Celebration of Love, a nonprofit organization, gifted more than 1,300 bikes and 8,000 toys to more than 800 military families on Fort Hood Friday at Hanger 6978.
More than 600 volunteers were at the heart of the event, which consisted of a bike assembly on Dec. 11, a Christmas toy sorting on Dec. 12, and the main event Friday night. The volunteers were the ones who made the gift-giving celebration possible. Also, a car was gifted to a military parent in need and two electric scooters were raffled off.
“It’s not about a handout,” Ramsey said. “It’s about a hand-up.”
Staff Sgt. Melissa Axtell, a 1st Cavalry Division Religious Affairs Soldier, was one of the hundreds of volunteers who had one goal in mind.
“We just want to show them love. We just want to show them that the community is here to help,” she said about military families. “Sometimes the holidays get a little bit expensive. Some of these Soldiers don’t make that much money. It’s nice to just show them love and that we are here as one big family – one big community.”
Axtell, who has been in the Army for almost 20 years, said although Soldiers volunteered to serve, their families didn’t.
“They haven’t volunteered for this stuff, but they are along for the ride and all the support that our families give us, to keep us doing our mission, it’s nice to be able to include them and show them love as well,” she said.
Although she doesn’t have children herself, she understands the impact the Army can have on military children.
“It’s hard enough on troops – to do what we do, it’s even harder on the children,” Axtell said. “So doing an event like this, to show that we care. I think it’s a big deal.”
She said she enjoyed making Christmas possible for the children on Fort Hood.
“It’s just so awesome to see the kids come in. We get the stage lit up for the opening ceremony, have a lot of entertainment, good food,” Axtell said. “Kids get all hyped up and their faces are glowing.”
Celebration of Love didn’t pull off this celebration alone.
“I’m grateful for the donors, with Celebration of Love – the people who have given so much to make this happen – just a huge thanks to them,” Axtell said.
Ramsey said the celebration was for all the sacrifices Soldiers and their families have endured for the sake of the nation’s freedom.
“This is nothing in comparison to what our military families go through,” he said. “We’re just doing an act of kindness, love and generosity with our community.”
Ramsey shared the thought of a child not being able to celebrate Christmas, because of financial difficulties, is disappointing.
“It really breaks my heart,” he said. “It may be something small for an adult, but for a child it’s a big thing. They look forward to Christmas being joyful.”
This year, the organization was able to gift each child three toys.
“It is important to me, because if I can make that small impact of a toy and a bike – man, that’s why I do what I do,” Ramsey said.
Chaplain (Maj.) Mark Musser, officer in charge of Celebration of Love, said Soldiers applied for assistance through either their unit ministry teams or the Fort Hood Garrison’s Chaplain Office, no questions asked.

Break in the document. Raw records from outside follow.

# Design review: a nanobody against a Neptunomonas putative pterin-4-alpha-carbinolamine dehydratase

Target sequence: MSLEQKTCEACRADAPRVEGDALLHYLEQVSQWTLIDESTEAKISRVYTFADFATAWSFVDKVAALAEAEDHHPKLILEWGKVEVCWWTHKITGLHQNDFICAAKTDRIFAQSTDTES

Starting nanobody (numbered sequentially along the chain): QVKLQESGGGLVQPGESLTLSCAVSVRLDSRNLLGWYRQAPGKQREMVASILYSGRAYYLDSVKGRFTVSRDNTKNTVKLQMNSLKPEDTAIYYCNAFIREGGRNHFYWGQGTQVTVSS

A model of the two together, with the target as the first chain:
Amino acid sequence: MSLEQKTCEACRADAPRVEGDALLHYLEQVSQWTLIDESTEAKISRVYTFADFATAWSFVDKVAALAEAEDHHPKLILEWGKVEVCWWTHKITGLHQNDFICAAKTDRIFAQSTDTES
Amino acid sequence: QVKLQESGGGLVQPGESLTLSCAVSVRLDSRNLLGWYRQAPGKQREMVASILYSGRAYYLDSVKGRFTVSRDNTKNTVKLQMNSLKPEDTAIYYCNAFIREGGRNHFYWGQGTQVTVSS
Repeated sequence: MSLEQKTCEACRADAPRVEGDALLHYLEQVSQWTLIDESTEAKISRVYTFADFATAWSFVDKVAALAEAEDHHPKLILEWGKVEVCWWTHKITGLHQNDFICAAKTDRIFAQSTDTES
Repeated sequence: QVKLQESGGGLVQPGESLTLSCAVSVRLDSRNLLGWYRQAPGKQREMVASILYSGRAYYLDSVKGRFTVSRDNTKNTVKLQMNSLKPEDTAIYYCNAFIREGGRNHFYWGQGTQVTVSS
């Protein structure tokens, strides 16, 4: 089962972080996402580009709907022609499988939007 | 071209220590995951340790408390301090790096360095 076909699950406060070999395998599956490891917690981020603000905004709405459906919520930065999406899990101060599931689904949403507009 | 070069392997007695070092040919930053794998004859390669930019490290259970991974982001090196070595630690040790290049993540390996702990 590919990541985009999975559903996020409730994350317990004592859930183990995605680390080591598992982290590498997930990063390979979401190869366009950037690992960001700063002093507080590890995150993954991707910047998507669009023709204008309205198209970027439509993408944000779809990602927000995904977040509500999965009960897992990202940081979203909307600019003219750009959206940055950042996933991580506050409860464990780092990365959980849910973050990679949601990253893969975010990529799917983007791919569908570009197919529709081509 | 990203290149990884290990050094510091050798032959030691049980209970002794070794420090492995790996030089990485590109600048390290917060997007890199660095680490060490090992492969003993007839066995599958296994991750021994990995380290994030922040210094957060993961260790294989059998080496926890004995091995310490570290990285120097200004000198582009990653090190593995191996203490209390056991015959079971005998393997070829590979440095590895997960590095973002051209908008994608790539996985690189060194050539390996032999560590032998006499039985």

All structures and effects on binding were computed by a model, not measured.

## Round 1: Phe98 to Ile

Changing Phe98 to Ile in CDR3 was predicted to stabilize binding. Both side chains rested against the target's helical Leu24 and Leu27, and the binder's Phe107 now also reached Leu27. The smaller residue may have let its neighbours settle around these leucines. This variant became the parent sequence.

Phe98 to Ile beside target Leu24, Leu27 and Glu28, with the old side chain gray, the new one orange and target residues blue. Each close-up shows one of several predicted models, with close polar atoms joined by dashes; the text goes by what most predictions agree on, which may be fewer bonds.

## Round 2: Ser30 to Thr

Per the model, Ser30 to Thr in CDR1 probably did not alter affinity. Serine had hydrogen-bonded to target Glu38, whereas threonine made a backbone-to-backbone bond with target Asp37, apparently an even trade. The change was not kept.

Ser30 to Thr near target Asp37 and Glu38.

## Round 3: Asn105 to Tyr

Musser said that the true meaning of Christmas is love.
“This organization hits humanity right at its core – love. This organization meets the need of humanity right at its core – love,” Musser said. “They don’t discriminate. They do one thing – love. And that’s the true meaning.”

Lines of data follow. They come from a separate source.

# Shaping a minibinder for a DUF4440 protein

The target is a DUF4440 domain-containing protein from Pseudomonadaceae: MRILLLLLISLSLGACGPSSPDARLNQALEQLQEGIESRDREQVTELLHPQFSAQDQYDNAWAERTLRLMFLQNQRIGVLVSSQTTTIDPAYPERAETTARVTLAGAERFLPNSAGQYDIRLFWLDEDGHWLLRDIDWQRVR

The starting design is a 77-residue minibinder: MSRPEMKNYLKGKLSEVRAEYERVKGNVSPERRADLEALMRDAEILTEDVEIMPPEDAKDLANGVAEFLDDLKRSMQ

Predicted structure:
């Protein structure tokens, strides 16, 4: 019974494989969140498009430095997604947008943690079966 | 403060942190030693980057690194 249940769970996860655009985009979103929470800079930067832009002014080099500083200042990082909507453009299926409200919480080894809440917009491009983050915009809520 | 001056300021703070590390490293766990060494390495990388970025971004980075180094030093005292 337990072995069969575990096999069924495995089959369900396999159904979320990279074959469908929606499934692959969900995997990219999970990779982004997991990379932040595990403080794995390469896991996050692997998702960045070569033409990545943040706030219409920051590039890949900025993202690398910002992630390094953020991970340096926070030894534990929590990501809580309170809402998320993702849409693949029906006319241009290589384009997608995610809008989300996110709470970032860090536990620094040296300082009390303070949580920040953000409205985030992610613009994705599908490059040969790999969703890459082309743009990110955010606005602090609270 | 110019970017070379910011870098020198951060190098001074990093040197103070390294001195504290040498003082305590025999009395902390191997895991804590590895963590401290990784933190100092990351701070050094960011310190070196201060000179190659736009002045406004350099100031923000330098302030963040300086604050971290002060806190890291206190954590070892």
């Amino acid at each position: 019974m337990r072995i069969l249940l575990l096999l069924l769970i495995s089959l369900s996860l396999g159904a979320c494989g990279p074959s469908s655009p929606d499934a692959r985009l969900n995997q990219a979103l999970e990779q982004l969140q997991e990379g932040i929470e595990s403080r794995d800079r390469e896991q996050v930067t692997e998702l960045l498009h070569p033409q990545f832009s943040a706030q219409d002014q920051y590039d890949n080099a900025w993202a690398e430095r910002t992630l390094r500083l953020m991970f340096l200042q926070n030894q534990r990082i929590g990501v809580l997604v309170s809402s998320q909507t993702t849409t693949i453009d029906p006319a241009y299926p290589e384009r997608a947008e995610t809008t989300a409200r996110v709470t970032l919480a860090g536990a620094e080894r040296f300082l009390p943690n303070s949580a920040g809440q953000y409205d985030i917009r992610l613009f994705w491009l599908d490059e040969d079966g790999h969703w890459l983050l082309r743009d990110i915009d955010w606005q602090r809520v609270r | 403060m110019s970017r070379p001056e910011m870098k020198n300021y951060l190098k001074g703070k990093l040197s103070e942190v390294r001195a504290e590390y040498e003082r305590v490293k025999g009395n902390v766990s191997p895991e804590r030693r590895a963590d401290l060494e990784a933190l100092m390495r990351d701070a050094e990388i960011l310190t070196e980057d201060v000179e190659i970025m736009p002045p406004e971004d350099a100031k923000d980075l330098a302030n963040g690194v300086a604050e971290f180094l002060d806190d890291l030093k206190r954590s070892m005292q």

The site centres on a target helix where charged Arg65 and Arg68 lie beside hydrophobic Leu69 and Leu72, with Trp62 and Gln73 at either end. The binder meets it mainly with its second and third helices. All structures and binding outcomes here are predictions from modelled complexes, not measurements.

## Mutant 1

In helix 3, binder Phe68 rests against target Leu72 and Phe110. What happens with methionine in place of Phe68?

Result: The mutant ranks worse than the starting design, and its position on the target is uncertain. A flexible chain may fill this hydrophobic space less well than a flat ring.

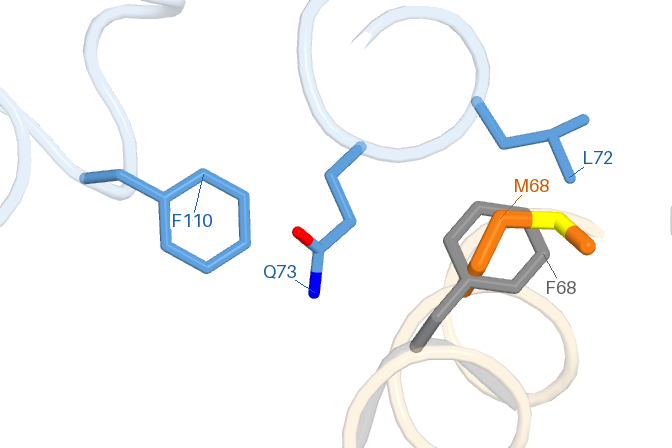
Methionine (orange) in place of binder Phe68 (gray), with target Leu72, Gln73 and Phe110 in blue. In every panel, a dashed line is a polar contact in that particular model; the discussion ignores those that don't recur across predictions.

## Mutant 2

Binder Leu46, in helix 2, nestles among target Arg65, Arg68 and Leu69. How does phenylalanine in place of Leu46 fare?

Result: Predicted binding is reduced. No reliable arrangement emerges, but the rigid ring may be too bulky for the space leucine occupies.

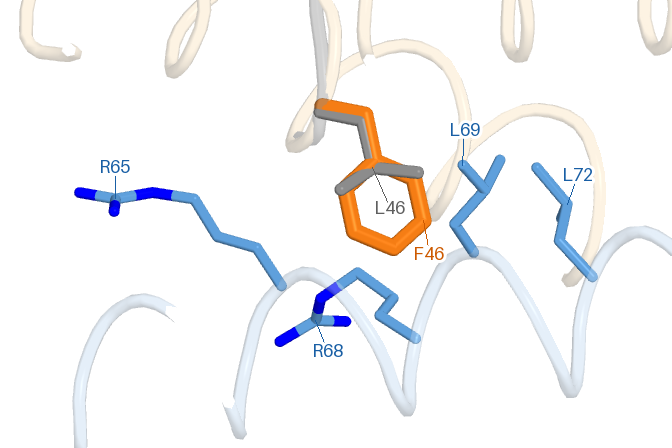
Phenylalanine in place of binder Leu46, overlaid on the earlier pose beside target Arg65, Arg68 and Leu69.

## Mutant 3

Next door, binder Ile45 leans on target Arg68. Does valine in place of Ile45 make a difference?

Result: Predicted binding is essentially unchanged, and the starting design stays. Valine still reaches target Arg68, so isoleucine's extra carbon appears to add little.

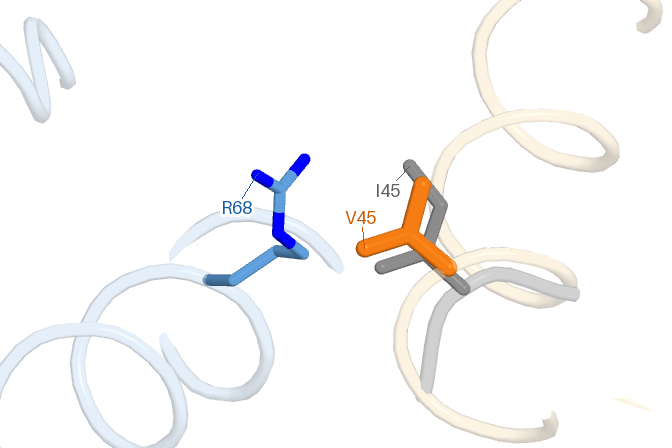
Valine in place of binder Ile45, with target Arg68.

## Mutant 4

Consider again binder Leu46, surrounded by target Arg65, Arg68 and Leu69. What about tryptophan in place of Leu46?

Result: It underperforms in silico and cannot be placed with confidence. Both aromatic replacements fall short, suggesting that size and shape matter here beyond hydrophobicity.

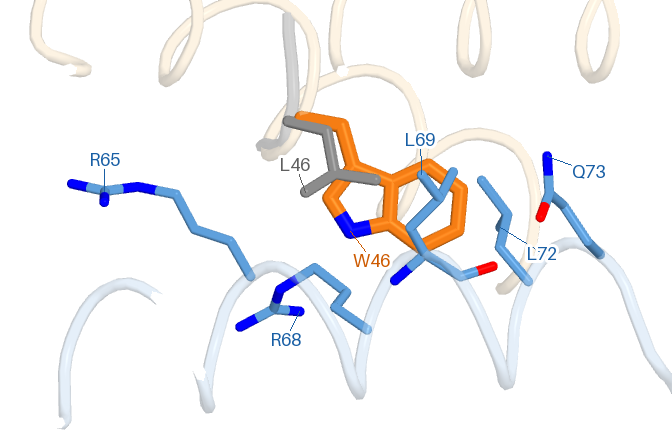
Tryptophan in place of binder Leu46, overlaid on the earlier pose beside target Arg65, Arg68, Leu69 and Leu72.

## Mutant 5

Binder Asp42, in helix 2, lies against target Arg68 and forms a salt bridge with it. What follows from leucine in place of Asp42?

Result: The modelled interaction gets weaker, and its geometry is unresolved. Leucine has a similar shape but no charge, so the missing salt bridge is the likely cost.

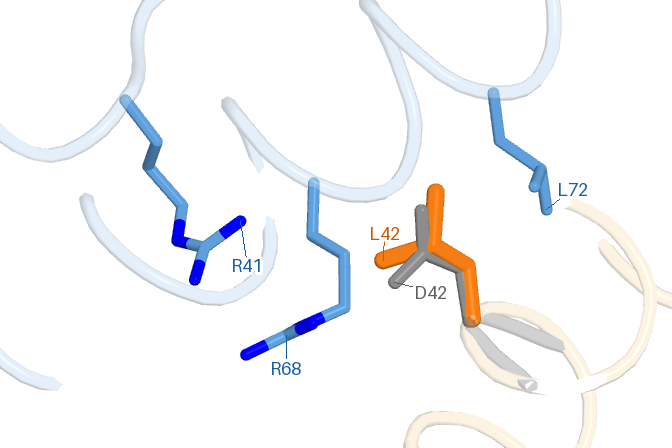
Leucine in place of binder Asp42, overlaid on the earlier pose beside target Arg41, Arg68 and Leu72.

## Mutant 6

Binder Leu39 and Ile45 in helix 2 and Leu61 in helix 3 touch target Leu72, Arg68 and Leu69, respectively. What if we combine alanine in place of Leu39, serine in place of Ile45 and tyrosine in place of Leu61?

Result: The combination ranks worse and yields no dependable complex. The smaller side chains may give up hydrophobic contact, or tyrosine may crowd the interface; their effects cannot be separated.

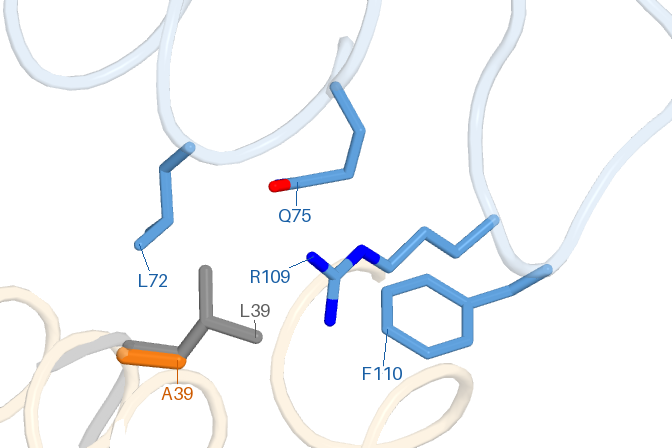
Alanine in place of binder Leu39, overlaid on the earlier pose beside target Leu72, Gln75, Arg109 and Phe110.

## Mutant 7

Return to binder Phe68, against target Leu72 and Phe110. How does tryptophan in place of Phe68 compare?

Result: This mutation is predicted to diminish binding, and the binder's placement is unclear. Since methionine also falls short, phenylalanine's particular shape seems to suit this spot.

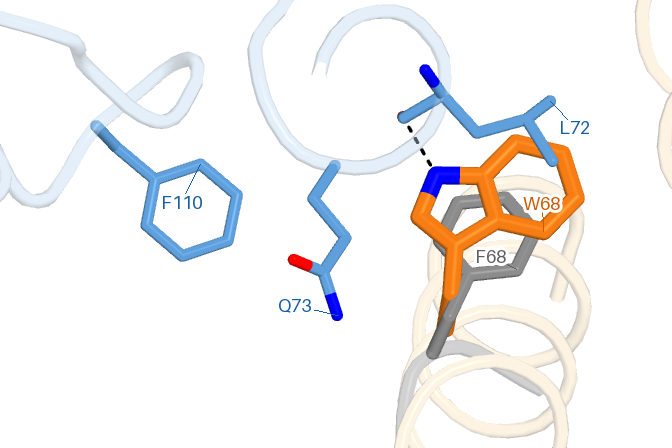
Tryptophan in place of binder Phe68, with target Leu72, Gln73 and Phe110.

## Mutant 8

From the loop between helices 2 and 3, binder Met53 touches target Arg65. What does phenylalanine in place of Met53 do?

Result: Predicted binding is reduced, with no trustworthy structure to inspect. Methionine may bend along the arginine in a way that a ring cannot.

Axtell said that during the holidays, Soldiers and their families face many difficulties. “Number one is separation from family,” Musser said. “Financial struggle, which this organization (Celebration of Love) doesn’t meet, but exceeds.”
More than 2,500 Fort Hood community members, Soldiers and their family members attended this year’s celebration.
“This time next year, my greatest Christmas gift, is going to be reflecting back on this event,” Musser said. “For military families that are away from their families, events like this are so meaningful.”